▶ **WORK TO COMPLETE**: Which lines in the records below mention the word "complex"? Copy each one out.

▶ **RECORDED DATA**:

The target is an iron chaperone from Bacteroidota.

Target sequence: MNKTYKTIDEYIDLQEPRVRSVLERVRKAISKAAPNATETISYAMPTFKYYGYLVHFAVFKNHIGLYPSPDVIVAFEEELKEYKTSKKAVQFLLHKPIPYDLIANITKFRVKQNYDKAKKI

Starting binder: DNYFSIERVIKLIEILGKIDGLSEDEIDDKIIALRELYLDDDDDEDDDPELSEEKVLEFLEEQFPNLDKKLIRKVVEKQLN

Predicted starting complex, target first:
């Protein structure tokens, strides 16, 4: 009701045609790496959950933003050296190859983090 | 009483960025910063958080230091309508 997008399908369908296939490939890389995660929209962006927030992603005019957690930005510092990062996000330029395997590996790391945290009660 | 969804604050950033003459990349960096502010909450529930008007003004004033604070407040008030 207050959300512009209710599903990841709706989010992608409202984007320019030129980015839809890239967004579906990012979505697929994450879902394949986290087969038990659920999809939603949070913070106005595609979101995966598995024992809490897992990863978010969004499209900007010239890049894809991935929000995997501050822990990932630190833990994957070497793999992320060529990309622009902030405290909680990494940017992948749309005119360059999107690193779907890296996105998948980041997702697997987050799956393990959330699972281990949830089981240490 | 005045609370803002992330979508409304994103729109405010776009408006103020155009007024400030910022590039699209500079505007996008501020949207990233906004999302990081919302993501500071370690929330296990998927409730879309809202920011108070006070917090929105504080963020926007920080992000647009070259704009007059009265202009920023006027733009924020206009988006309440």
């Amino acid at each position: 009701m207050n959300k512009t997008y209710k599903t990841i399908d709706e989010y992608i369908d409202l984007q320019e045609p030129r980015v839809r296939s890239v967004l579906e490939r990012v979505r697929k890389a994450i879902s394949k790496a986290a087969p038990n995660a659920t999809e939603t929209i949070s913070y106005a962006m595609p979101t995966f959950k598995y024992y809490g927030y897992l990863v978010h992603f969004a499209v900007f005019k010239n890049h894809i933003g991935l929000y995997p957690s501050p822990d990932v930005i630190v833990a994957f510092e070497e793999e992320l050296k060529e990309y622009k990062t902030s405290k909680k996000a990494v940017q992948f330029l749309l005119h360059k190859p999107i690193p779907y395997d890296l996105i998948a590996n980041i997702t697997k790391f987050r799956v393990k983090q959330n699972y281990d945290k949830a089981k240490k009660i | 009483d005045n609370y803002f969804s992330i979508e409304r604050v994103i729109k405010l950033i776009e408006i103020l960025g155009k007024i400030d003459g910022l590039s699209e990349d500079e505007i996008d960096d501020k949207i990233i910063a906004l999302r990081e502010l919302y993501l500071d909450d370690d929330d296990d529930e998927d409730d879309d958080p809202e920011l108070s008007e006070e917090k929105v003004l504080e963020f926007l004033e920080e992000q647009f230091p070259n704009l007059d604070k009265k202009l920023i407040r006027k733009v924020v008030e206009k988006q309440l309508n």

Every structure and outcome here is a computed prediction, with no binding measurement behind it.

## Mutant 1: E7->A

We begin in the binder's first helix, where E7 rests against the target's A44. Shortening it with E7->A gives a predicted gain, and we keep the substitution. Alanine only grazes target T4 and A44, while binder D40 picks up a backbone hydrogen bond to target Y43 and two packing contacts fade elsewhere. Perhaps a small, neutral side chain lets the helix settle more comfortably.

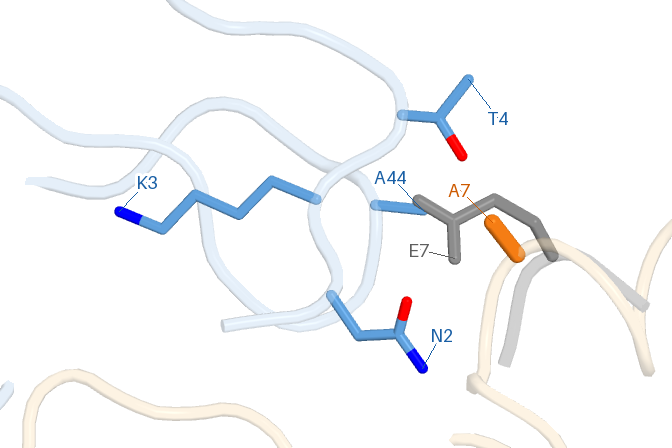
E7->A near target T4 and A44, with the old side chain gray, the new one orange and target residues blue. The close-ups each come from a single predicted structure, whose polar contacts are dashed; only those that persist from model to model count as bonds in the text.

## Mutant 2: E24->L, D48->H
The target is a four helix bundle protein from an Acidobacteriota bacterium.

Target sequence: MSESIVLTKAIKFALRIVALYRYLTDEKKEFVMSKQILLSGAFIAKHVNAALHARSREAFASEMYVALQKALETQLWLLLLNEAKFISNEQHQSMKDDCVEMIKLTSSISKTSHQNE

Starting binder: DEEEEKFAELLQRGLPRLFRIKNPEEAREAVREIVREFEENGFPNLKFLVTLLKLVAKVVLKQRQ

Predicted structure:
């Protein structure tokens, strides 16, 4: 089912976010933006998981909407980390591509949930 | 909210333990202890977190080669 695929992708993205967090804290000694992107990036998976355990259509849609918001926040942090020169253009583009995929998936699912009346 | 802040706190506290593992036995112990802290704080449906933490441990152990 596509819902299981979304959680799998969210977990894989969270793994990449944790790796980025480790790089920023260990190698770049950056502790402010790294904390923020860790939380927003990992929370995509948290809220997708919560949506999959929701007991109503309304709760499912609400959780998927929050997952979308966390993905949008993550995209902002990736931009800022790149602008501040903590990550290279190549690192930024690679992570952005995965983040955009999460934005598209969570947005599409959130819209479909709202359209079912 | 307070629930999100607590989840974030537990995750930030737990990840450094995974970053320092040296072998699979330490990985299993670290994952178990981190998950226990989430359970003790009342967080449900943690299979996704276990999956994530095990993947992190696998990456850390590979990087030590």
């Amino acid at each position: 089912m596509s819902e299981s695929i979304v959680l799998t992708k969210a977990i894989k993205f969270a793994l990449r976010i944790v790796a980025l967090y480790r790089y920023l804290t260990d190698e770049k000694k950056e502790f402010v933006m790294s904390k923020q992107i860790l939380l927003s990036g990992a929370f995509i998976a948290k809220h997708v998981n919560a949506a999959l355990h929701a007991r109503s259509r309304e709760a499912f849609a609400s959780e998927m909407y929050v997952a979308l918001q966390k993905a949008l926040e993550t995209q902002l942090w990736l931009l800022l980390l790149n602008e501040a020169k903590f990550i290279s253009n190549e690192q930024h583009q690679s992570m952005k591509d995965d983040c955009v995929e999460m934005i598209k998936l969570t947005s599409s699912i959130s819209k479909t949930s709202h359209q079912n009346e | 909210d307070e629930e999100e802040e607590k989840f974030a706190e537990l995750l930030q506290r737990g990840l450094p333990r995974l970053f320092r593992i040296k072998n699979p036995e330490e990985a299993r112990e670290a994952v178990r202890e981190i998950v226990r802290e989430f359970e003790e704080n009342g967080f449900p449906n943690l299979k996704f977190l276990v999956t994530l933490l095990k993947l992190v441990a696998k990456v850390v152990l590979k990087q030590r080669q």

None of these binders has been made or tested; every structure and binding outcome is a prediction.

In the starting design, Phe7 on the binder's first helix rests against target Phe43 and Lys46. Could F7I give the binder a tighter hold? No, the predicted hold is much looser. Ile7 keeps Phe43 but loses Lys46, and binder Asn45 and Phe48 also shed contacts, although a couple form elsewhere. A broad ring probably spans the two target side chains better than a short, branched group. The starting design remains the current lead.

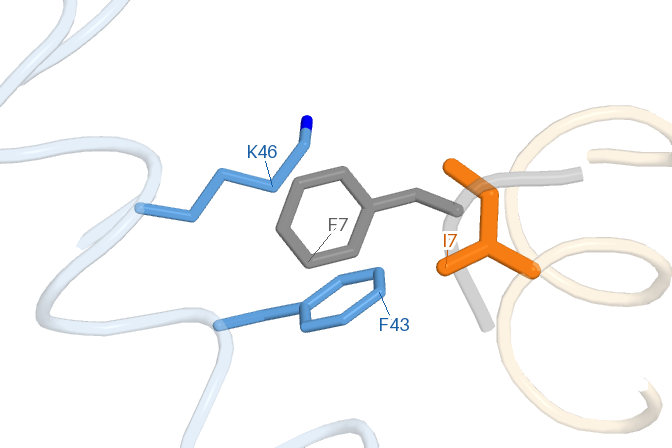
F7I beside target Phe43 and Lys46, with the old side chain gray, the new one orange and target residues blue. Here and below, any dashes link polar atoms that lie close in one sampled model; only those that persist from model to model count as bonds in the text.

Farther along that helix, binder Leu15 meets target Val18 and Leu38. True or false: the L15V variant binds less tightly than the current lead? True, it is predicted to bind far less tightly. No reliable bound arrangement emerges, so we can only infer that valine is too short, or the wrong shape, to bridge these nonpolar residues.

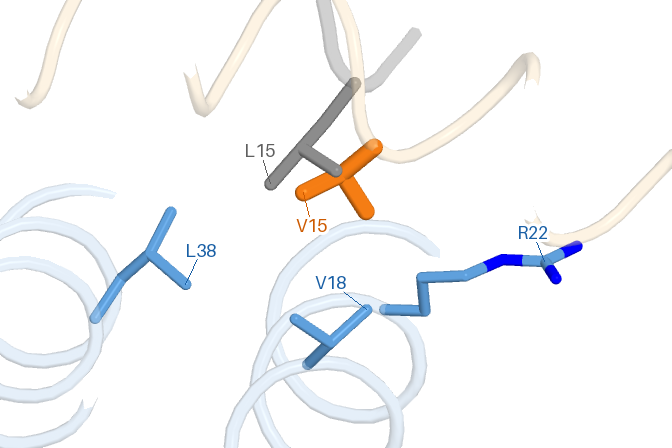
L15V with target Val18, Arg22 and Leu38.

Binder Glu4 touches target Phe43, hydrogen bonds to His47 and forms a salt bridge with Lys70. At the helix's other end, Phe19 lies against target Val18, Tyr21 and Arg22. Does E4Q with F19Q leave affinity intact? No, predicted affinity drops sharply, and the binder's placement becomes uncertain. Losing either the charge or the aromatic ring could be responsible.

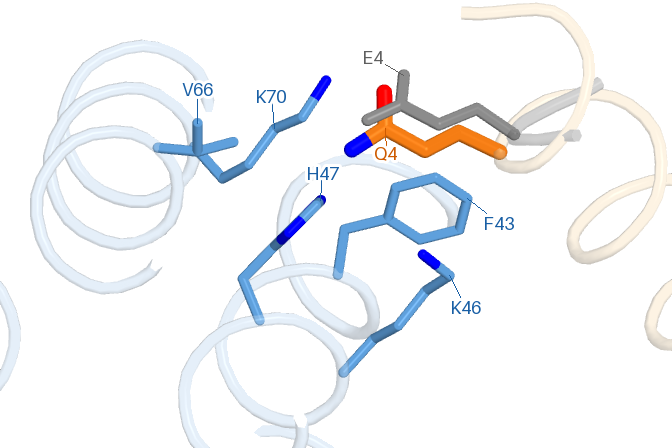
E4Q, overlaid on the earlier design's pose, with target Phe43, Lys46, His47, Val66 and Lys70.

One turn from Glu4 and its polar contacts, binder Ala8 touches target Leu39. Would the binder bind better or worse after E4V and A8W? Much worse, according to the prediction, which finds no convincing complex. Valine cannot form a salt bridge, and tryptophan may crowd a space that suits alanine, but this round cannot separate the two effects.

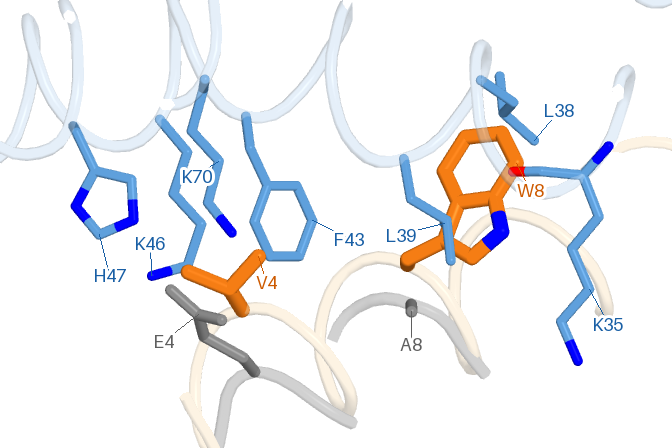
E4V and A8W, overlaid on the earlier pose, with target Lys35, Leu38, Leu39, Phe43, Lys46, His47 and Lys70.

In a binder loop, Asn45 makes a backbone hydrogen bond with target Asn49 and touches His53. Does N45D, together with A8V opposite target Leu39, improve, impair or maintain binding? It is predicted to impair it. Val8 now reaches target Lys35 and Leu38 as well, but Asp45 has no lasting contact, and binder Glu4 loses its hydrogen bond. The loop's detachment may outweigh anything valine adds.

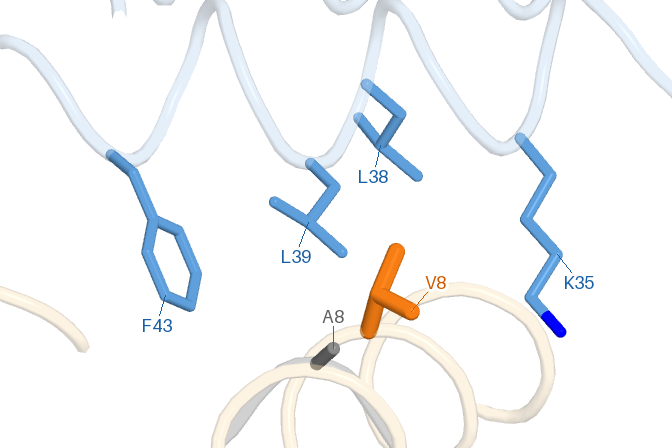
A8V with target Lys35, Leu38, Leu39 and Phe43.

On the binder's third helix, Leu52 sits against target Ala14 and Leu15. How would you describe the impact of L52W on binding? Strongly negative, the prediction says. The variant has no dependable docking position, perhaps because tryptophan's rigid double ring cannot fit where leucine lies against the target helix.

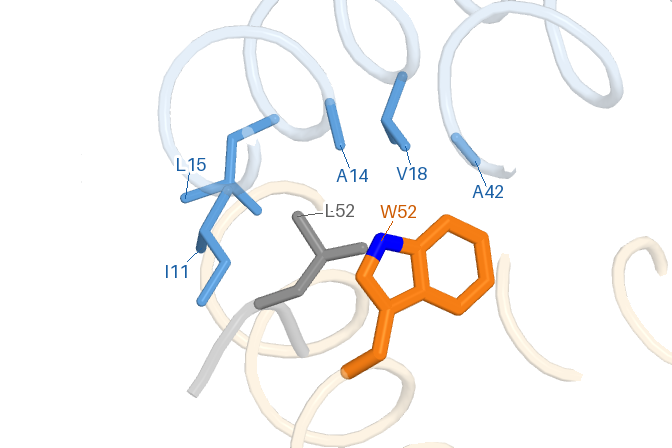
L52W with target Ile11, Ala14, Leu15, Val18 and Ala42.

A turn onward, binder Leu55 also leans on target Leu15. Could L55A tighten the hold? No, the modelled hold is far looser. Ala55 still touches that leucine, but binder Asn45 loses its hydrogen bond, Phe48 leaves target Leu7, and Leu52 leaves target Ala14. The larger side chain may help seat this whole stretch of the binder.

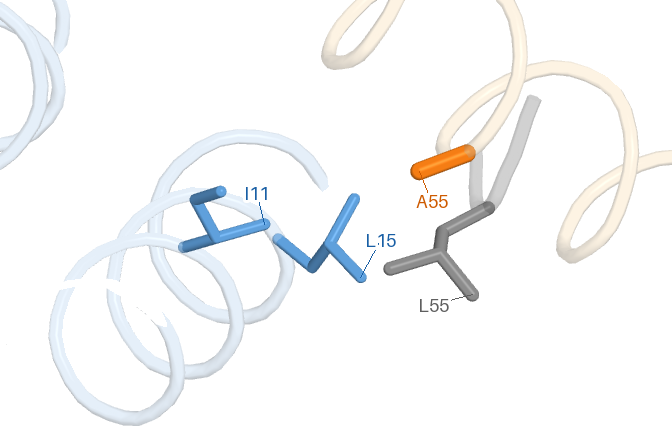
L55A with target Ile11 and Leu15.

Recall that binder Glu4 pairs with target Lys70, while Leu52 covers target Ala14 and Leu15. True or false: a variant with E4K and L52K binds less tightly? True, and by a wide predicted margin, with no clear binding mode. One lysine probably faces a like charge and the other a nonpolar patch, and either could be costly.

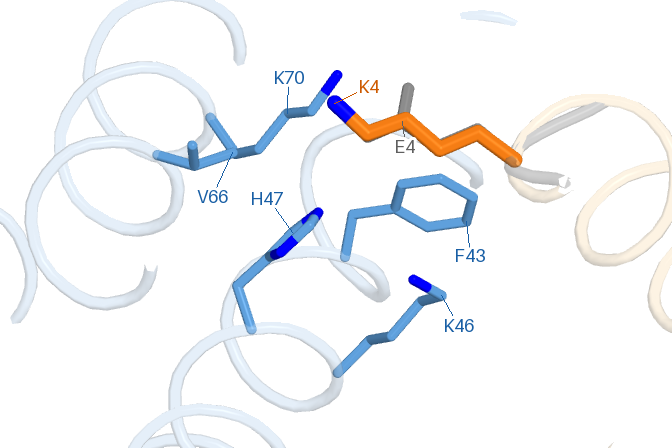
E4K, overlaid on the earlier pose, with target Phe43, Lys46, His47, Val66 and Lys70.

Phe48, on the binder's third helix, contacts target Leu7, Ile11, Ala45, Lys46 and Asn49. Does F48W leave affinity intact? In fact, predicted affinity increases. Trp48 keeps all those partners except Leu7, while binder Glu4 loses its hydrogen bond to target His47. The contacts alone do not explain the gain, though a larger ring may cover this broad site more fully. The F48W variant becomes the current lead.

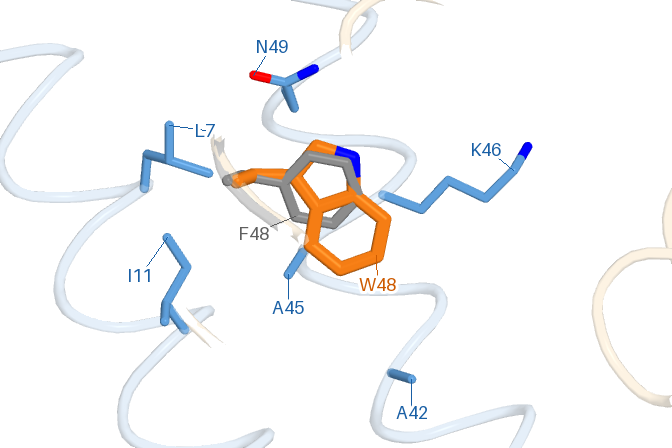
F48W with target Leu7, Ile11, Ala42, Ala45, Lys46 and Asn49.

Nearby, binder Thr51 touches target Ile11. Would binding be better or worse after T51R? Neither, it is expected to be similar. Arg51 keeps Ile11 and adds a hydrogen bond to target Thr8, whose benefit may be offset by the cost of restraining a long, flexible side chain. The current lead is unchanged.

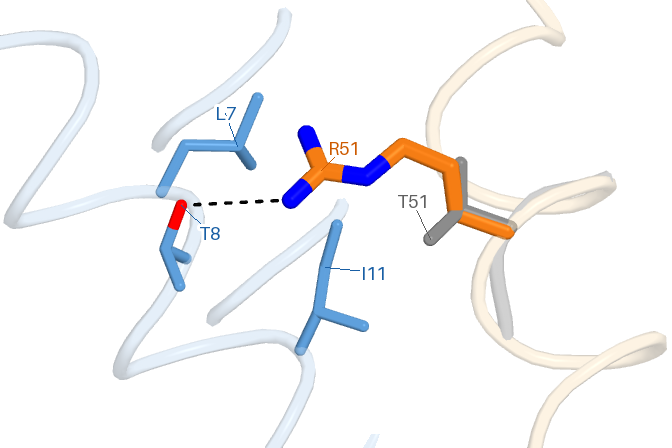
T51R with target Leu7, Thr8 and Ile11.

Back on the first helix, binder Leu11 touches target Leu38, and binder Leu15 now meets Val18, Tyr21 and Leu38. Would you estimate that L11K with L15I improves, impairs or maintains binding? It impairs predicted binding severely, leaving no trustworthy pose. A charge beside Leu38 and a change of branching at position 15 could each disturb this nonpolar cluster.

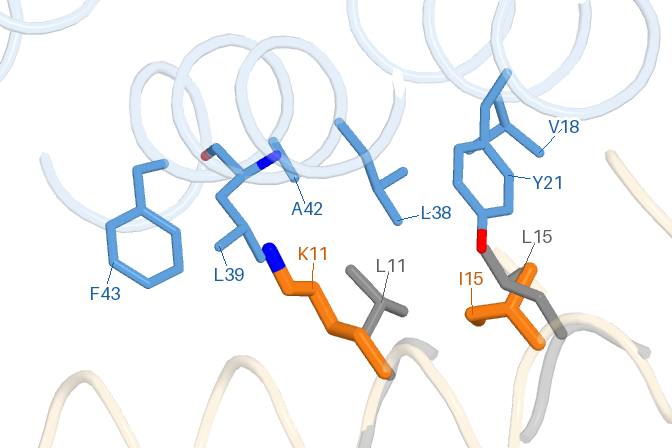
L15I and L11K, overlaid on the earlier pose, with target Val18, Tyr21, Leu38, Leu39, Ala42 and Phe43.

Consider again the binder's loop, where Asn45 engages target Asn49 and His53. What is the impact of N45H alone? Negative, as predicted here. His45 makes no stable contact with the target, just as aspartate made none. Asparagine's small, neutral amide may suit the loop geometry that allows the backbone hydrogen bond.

▶ **ANSWER SPACE**:
Predicted starting complex, target first:
One turn from Glu4 and its polar contacts, binder Ala8 touches target Leu39. Would the binder bind better or worse after E4V and A8W? Much worse, according to the prediction, which finds no convincing complex. Valine cannot form a salt bridge, and tryptophan may crowd a space that suits alanine, but this round cannot separate the two effects.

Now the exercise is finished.